MOLCER 6, François de Massot
Au moment où cet article est remis au comité de rédaction de notre revue, une crise profonde – dont nul ne peut prévoir comment elle se terminera – ravage ce pays. Crise politique et sociale provoquée par le projet de « réforme des retraites » du président Macron, crise qui met en cause aujourd’hui les institutions fondamentales de l’Etat – ce que reconnaissent tous les commentateurs quelles que soient leurs positions politiques – posant par là même la question du pouvoir. Cette situation s’est constituée par une ample mobilisation des travailleurs et de la jeunesse, par d’immenses manifestations et par le recours à la grève dans certains secteurs.

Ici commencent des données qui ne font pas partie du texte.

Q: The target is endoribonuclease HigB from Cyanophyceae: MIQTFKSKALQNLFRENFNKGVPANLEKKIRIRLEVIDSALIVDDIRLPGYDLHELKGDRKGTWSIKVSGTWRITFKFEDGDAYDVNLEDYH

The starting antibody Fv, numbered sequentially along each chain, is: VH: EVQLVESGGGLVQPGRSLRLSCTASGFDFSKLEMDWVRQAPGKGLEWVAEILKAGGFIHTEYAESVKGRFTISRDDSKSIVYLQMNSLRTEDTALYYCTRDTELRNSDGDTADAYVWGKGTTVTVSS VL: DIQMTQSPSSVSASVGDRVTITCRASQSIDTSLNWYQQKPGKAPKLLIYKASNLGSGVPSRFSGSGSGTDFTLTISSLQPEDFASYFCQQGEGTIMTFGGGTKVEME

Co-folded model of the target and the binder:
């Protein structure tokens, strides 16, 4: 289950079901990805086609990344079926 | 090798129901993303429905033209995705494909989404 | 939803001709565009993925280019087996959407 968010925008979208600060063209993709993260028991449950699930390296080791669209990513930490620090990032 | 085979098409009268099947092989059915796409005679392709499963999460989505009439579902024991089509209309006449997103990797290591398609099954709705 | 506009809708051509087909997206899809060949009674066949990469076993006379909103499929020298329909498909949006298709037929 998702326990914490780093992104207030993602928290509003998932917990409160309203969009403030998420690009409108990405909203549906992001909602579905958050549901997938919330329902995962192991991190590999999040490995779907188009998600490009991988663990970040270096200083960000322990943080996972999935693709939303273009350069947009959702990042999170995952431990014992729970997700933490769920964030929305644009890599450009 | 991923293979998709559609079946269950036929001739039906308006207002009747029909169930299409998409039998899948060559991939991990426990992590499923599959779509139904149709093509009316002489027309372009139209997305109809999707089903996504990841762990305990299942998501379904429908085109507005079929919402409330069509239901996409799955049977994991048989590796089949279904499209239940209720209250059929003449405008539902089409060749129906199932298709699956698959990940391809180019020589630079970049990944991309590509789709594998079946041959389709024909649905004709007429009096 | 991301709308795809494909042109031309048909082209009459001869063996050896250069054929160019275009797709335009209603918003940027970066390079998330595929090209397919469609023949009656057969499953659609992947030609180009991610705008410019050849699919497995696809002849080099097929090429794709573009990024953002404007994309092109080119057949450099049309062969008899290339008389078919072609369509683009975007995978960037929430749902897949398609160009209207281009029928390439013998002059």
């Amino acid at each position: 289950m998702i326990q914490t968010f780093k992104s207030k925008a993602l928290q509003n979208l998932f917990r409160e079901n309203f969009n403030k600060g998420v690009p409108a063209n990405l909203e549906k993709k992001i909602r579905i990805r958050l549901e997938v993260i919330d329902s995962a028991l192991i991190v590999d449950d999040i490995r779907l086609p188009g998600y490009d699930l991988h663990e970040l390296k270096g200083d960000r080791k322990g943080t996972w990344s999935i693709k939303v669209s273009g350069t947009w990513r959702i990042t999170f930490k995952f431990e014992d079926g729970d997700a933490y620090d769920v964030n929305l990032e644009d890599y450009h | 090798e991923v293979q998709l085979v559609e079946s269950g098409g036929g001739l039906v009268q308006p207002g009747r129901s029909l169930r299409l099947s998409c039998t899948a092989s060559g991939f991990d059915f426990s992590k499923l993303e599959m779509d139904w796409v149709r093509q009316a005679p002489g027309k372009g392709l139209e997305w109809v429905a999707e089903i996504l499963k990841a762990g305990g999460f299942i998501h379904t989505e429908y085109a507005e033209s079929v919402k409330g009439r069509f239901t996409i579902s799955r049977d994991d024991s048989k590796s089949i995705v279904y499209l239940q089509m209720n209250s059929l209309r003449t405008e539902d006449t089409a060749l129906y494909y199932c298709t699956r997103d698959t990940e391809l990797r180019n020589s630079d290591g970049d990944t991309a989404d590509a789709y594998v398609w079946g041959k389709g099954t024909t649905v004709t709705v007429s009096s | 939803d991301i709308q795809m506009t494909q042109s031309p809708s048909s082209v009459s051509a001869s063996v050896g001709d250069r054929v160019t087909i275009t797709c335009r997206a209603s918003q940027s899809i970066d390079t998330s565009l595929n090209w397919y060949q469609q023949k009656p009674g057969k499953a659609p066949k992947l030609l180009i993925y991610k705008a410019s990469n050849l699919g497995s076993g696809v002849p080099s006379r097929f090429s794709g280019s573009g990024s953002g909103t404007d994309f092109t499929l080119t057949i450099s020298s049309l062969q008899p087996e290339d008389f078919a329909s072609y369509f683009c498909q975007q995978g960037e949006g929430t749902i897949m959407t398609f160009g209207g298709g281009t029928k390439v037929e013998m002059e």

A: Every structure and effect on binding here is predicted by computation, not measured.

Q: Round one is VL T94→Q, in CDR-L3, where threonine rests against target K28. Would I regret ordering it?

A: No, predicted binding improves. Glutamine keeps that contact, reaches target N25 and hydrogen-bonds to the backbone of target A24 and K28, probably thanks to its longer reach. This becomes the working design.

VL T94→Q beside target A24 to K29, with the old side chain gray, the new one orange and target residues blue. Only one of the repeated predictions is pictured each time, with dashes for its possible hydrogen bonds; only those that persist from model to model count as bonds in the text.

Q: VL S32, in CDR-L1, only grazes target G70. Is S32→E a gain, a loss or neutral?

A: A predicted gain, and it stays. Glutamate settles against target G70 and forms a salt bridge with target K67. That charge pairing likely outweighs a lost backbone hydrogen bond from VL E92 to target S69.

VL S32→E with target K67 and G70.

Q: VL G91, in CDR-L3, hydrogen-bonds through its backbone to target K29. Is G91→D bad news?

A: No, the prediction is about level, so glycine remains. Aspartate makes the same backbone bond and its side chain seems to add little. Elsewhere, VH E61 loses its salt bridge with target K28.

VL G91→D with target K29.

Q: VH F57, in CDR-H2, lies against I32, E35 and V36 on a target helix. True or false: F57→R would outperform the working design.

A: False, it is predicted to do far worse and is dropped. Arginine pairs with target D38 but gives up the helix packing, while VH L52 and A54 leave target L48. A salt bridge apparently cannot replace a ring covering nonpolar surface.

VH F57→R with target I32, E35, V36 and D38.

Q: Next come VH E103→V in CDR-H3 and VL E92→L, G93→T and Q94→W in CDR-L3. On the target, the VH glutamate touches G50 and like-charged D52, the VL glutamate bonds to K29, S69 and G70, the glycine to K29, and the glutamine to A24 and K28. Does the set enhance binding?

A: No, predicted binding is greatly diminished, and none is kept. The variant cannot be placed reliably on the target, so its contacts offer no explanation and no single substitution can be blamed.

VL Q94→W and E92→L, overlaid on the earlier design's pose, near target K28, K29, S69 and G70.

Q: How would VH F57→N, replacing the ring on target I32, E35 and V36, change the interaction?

Il eut été paradoxal qu’une revue qui, dans son titre même, se réfère aux révolutions, à la lutte des classes et au mouvement ouvrier, ignore cet événement considérable au prétexte qu’il s’agit de l’histoire qui se fait et non de celle qui est établie. Cela ne signifie nullement qu’il soit dans le rôle de cette revue de donner des « directives » ou de prétendre se substituer aux organisations et aux différents courants politiques existant au sein du mouvement ouvrier. Mais il lui revient de marquer les liens existants entre l’histoire passée du mouvement ouvrier et les développements actuels. Ce qui n'est possible qu’en abordant ces événements avec une opinion précise, opinion qui n’engage que celui qui la formule et n’entraine aucune prise de position de la revue en tant que telle.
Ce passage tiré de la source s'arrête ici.